= What you need to do =
If a line in the material below has the word "against", copy it.

= Data excerpts =
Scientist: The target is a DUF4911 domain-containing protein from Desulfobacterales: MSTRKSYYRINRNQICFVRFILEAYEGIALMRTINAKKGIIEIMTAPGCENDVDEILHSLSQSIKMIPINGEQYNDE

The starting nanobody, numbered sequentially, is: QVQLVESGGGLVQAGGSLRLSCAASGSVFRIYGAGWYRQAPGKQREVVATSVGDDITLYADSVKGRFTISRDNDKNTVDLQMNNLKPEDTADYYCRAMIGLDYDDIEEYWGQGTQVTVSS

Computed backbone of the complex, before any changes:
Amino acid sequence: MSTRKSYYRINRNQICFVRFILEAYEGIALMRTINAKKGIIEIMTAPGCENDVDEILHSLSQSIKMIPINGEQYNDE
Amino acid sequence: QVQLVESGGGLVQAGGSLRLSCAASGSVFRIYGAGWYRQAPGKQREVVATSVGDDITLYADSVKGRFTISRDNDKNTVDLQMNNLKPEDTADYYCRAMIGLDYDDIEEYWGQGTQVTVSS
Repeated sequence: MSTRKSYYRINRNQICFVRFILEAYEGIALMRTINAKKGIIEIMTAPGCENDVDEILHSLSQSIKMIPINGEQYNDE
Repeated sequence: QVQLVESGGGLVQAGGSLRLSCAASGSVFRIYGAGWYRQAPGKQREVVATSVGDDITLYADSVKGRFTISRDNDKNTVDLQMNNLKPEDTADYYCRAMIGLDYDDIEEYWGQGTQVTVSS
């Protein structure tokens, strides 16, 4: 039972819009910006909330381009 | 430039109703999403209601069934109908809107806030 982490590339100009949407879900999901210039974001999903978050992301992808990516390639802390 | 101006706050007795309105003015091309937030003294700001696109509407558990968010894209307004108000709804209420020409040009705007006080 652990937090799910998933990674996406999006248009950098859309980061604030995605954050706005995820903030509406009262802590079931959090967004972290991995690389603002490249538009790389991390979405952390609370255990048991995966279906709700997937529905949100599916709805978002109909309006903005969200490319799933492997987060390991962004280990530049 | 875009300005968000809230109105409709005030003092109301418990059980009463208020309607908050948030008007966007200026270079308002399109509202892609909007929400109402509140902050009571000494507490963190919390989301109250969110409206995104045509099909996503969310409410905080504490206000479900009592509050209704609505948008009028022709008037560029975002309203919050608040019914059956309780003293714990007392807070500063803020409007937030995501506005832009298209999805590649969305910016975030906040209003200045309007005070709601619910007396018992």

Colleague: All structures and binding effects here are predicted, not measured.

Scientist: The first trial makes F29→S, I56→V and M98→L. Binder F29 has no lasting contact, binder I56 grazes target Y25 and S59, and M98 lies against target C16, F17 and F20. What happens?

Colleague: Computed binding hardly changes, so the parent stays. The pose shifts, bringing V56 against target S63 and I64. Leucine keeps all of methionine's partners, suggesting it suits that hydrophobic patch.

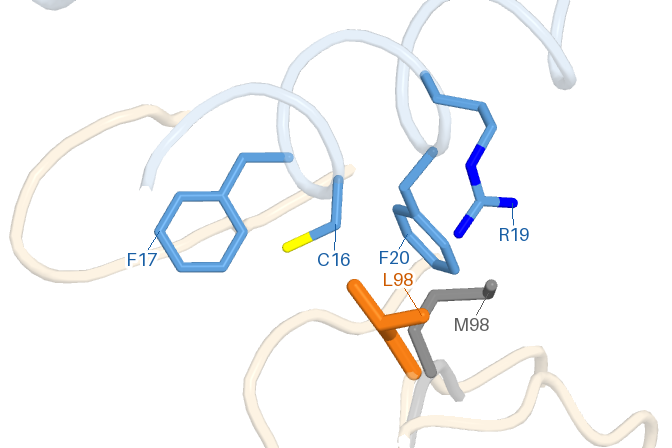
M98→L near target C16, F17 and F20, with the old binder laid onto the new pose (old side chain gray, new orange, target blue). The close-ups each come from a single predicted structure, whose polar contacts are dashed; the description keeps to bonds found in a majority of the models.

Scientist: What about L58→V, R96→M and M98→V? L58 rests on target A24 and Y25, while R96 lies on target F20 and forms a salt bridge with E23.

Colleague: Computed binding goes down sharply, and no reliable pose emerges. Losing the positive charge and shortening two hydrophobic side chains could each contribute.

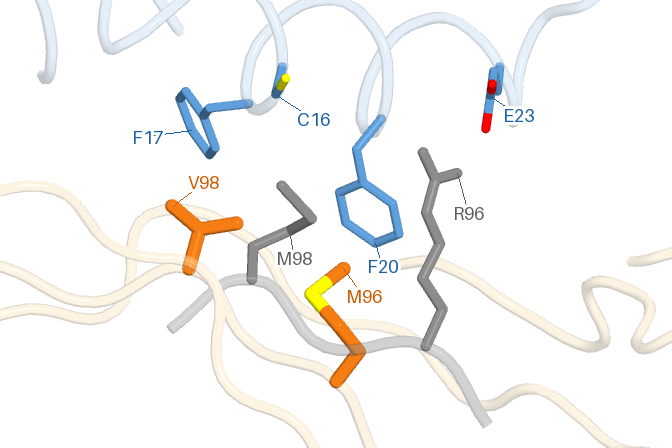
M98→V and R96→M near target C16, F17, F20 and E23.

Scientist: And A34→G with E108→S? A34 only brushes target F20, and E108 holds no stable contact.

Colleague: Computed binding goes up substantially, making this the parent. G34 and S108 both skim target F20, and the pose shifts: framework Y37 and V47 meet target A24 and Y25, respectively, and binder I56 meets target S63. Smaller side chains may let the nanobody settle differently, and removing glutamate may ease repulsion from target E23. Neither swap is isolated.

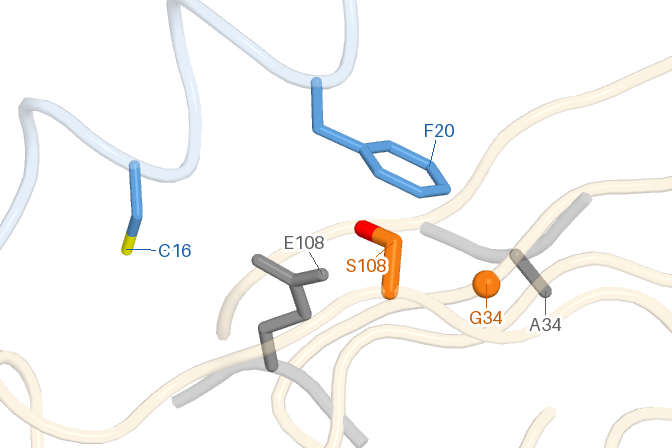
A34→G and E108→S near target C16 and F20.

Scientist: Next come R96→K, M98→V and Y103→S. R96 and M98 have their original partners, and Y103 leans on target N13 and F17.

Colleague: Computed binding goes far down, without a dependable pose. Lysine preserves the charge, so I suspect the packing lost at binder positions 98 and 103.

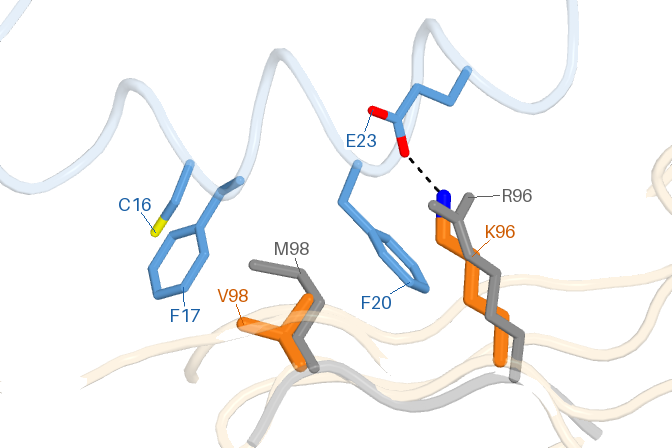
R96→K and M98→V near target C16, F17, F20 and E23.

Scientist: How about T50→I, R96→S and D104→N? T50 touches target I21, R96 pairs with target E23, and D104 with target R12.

= Solution for this exercise =
Scientist: The first trial makes F29→S, I56→V and M98→L. Binder F29 has no lasting contact, binder I56 grazes target Y25 and S59, and M98 lies against target C16, F17 and F20. What happens?
Colleague: Computed binding hardly changes, so the parent stays. The pose shifts, bringing V56 against target S63 and I64. Leucine keeps all of methionine's partners, suggesting it suits that hydrophobic patch.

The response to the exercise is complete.